» **DIRECTIONS**: Reproduce all of the data exactly, with no line skipped.

-------

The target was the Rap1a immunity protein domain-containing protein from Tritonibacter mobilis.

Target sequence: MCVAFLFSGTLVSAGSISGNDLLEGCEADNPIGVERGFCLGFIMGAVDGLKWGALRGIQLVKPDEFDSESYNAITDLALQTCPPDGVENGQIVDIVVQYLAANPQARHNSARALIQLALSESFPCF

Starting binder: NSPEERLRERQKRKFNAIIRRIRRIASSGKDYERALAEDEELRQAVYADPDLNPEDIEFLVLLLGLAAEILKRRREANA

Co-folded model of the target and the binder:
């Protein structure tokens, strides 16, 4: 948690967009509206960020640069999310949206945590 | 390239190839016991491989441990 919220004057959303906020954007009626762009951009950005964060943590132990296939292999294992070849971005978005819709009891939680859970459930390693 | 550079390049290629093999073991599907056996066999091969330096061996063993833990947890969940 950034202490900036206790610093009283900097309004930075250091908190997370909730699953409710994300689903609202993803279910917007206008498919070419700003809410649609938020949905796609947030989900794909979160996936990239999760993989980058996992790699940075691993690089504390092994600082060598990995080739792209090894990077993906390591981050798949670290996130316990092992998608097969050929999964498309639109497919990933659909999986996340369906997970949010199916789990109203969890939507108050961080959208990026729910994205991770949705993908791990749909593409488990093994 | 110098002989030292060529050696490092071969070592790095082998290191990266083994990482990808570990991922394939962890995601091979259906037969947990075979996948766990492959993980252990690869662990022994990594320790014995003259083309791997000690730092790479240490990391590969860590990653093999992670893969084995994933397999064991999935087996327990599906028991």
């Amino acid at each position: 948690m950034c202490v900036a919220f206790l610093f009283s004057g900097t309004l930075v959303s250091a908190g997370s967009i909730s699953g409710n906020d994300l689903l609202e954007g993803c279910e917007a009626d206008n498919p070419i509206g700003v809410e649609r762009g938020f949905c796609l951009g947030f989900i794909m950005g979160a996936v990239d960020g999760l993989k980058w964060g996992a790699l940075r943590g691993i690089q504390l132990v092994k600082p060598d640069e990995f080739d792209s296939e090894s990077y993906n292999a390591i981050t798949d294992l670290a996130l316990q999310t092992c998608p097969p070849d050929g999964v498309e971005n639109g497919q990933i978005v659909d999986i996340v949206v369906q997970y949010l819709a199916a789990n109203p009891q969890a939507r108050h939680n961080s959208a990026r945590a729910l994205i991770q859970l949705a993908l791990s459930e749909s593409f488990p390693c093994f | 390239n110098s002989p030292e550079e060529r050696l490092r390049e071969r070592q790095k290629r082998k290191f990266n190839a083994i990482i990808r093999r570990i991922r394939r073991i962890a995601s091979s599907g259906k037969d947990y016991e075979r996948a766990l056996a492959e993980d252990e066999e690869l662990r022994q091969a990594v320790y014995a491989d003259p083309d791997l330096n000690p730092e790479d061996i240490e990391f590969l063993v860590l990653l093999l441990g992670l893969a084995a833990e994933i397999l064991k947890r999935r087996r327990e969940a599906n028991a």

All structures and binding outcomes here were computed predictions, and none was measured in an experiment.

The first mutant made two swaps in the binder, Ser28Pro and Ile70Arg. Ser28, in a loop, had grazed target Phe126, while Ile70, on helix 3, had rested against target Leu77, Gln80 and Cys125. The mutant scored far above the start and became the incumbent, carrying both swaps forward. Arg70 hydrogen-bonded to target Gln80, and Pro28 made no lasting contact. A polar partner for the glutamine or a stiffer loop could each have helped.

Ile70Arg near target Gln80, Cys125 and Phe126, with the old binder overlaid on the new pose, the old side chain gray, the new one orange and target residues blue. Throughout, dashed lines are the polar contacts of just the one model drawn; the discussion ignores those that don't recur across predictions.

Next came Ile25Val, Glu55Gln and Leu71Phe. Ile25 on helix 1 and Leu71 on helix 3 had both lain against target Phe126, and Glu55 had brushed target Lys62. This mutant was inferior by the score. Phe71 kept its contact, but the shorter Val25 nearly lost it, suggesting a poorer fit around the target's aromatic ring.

-------

» **WRITTEN ANSWER**:
The target was the Rap1a immunity protein domain-containing protein from Tritonibacter mobilis.

Target sequence: MCVAFLFSGTLVSAGSISGNDLLEGCEADNPIGVERGFCLGFIMGAVDGLKWGALRGIQLVKPDEFDSESYNAITDLALQTCPPDGVENGQIVDIVVQYLAANPQARHNSARALIQLALSESFPCF

Starting binder: NSPEERLRERQKRKFNAIIRRIRRIASSGKDYERALAEDEELRQAVYADPDLNPEDIEFLVLLLGLAAEILKRRREANA

Co-folded model of the target and the binder:
């Protein structure tokens, strides 16, 4: 948690967009509206960020640069999310949206945590 | 390239190839016991491989441990 919220004057959303906020954007009626762009951009950005964060943590132990296939292999294992070849971005978005819709009891939680859970459930390693 | 550079390049290629093999073991599907056996066999091969330096061996063993833990947890969940 950034202490900036206790610093009283900097309004930075250091908190997370909730699953409710994300689903609202993803279910917007206008498919070419700003809410649609938020949905796609947030989900794909979160996936990239999760993989980058996992790699940075691993690089504390092994600082060598990995080739792209090894990077993906390591981050798949670290996130316990092992998608097969050929999964498309639109497919990933659909999986996340369906997970949010199916789990109203969890939507108050961080959208990026729910994205991770949705993908791990749909593409488990093994 | 110098002989030292060529050696490092071969070592790095082998290191990266083994990482990808570990991922394939962890995601091979259906037969947990075979996948766990492959993980252990690869662990022994990594320790014995003259083309791997000690730092790479240490990391590969860590990653093999992670893969084995994933397999064991999935087996327990599906028991």
């Amino acid at each position: 948690m950034c202490v900036a919220f206790l610093f009283s004057g900097t309004l930075v959303s250091a908190g997370s967009i909730s699953g409710n906020d994300l689903l609202e954007g993803c279910e917007a009626d206008n498919p070419i509206g700003v809410e649609r762009g938020f949905c796609l951009g947030f989900i794909m950005g979160a996936v990239d960020g999760l993989k980058w964060g996992a790699l940075r943590g691993i690089q504390l132990v092994k600082p060598d640069e990995f080739d792209s296939e090894s990077y993906n292999a390591i981050t798949d294992l670290a996130l316990q999310t092992c998608p097969p070849d050929g999964v498309e971005n639109g497919q990933i978005v659909d999986i996340v949206v369906q997970y949010l819709a199916a789990n109203p009891q969890a939507r108050h939680n961080s959208a990026r945590a729910l994205i991770q859970l949705a993908l791990s459930e749909s593409f488990p390693c093994f | 390239n110098s002989p030292e550079e060529r050696l490092r390049e071969r070592q790095k290629r082998k290191f990266n190839a083994i990482i990808r093999r570990i991922r394939r073991i962890a995601s091979s599907g259906k037969d947990y016991e075979r996948a766990l056996a492959e993980d252990e066999e690869l662990r022994q091969a990594v320790y014995a491989d003259p083309d791997l330096n000690p730092e790479d061996i240490e990391f590969l063993v860590l990653l093999l441990g992670l893969a084995a833990e994933i397999l064991k947890r999935r087996r327990e969940a599906n028991a």

All structures and binding outcomes here were computed predictions, and none was measured in an experiment.

The first mutant made two swaps in the binder, Ser28Pro and Ile70Arg. Ser28, in a loop, had grazed target Phe126, while Ile70, on helix 3, had rested against target Leu77, Gln80 and Cys125. The mutant scored far above the start and became the incumbent, carrying both swaps forward. Arg70 hydrogen-bonded to target Gln80, and Pro28 made no lasting contact. A polar partner for the glutamine or a stiffer loop could each have helped.

Ile70Arg near target Gln80, Cys125 and Phe126, with the old binder overlaid on the new pose, the old side chain gray, the new one orange and target residues blue. Throughout, dashed lines are the polar contacts of just the one model drawn; the discussion ignores those that don't recur across predictions.

Next came Ile25Val, Glu55Gln and Leu71Phe. Ile25 on helix 1 and Leu71 on helix 3 had both lain against target Phe126, and Glu55 had brushed target Lys62. This mutant was inferior by the score. Phe71 kept its contact, but the shorter Val25 nearly lost it, suggesting a poorer fit around the target's aromatic ring.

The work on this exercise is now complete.